ENTRIES SHOWN —
=-=-=

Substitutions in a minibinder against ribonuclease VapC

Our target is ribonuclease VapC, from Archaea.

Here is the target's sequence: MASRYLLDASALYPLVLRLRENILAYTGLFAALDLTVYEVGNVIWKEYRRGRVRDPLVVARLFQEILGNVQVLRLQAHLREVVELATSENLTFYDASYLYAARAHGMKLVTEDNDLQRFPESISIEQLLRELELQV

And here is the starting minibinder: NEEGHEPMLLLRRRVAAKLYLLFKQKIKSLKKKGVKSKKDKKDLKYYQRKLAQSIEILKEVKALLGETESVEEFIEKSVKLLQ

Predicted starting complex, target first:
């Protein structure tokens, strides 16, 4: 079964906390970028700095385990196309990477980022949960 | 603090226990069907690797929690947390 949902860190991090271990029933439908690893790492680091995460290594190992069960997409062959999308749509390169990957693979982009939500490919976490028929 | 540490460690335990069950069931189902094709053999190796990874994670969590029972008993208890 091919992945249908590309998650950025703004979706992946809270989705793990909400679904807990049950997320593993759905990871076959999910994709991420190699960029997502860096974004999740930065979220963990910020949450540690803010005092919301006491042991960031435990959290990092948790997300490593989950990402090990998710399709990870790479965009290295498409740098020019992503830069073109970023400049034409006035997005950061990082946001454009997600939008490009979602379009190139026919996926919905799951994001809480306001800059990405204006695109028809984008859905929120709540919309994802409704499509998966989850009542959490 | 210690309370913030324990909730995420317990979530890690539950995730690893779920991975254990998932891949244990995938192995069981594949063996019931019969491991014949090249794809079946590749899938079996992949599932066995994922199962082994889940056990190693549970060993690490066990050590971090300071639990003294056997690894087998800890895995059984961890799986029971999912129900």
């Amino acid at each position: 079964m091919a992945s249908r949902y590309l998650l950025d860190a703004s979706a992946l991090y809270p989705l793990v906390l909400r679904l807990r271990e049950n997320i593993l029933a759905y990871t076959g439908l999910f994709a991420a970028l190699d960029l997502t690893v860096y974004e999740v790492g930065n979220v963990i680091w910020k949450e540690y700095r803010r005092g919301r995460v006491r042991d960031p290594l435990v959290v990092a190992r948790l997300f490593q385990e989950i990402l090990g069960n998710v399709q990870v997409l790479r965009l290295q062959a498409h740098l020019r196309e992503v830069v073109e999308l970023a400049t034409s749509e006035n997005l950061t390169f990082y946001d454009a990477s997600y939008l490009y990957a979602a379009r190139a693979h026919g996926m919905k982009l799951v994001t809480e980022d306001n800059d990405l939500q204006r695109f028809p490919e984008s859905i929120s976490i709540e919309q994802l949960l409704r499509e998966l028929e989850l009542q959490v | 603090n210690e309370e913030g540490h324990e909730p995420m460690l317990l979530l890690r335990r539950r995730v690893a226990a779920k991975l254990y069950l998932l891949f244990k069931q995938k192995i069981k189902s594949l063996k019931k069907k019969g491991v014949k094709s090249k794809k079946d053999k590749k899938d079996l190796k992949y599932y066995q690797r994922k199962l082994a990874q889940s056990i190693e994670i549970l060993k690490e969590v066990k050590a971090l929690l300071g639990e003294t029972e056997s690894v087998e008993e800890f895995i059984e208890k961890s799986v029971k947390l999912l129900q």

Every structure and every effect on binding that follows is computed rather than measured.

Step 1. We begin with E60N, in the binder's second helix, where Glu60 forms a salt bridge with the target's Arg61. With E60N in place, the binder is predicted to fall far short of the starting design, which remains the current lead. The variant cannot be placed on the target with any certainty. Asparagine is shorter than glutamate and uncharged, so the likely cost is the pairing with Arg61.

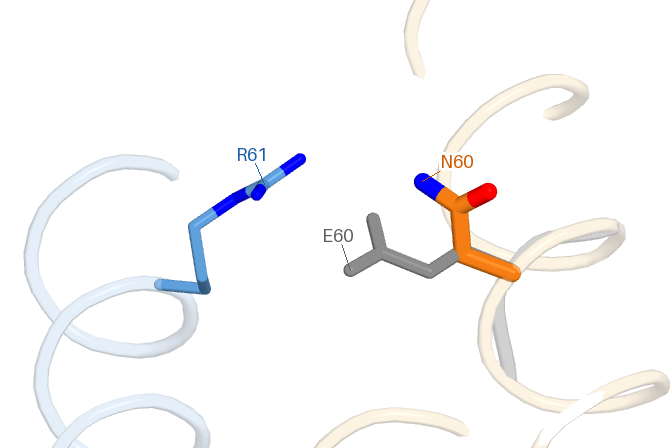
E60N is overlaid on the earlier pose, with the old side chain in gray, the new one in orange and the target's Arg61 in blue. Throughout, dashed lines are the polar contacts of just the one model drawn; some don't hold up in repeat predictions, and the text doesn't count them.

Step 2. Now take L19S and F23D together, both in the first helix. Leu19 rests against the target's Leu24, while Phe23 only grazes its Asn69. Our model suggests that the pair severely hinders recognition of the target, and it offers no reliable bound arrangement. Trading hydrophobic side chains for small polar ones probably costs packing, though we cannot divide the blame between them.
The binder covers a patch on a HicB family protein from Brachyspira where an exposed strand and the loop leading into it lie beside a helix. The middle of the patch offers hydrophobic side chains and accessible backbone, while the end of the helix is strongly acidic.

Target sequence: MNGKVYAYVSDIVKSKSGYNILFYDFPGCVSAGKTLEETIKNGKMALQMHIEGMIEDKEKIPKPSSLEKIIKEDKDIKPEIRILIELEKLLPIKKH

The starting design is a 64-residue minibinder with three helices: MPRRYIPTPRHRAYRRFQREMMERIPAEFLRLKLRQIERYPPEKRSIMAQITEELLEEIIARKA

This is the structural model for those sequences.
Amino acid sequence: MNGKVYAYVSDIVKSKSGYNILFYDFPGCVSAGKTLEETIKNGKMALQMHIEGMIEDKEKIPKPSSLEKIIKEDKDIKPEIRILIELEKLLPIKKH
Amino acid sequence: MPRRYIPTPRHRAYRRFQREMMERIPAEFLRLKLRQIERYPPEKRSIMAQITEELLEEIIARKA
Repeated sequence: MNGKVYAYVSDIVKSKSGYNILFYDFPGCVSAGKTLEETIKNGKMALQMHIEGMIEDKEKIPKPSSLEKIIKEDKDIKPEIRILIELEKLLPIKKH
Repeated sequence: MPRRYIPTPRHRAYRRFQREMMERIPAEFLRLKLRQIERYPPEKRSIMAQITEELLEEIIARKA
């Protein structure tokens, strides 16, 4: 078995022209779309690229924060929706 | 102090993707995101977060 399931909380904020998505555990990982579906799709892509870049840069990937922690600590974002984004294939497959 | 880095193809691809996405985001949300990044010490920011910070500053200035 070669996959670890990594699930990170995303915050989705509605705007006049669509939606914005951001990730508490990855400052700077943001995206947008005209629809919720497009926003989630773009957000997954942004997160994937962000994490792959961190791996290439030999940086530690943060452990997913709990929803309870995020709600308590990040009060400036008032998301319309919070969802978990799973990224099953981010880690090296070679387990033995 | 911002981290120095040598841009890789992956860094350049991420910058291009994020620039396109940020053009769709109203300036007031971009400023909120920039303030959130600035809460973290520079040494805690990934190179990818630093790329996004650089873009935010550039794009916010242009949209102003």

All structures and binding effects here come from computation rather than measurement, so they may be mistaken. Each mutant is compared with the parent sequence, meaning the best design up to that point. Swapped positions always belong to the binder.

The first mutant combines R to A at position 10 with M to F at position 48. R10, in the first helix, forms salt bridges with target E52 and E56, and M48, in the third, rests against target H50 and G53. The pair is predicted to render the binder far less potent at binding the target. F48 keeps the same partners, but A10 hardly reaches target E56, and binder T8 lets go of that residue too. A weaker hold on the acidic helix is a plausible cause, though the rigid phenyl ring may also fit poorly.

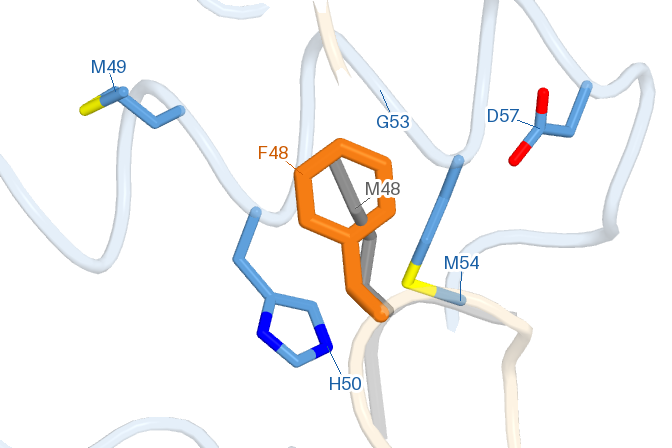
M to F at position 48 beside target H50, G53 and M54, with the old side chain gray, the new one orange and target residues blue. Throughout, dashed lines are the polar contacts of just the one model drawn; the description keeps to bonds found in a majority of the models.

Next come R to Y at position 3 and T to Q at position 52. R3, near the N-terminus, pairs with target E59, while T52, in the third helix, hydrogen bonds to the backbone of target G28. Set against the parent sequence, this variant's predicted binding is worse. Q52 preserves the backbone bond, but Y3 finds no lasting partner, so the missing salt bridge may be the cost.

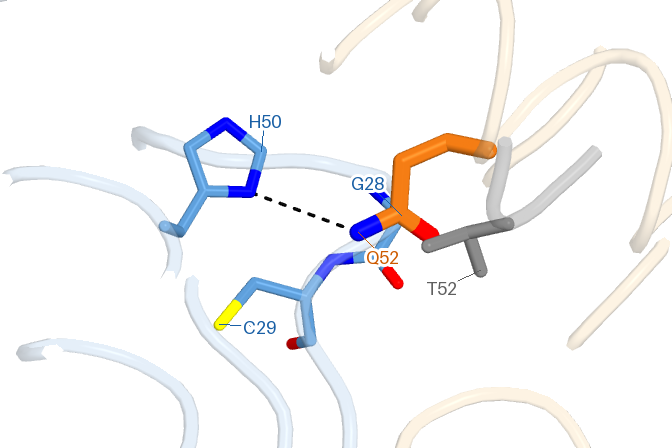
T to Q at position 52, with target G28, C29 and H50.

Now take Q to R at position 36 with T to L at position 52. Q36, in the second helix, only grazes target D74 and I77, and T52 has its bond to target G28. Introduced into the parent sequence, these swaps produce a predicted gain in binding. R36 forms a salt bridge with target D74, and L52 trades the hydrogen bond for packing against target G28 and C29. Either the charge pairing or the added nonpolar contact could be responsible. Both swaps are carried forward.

=-=-=

ASSIGNMENT — Where the word "offers" occurs in a line of the records, copy that line.

PROBLEM SOLUTION —
Step 2. Now take L19S and F23D together, both in the first helix. Leu19 rests against the target's Leu24, while Phe23 only grazes its Asn69. Our model suggests that the pair severely hinders recognition of the target, and it offers no reliable bound arrangement. Trading hydrophobic side chains for small polar ones probably costs packing, though we cannot divide the blame between them.
The binder covers a patch on a HicB family protein from Brachyspira where an exposed strand and the loop leading into it lie beside a helix. The middle of the patch offers hydrophobic side chains and accessible backbone, while the end of the helix is strongly acidic.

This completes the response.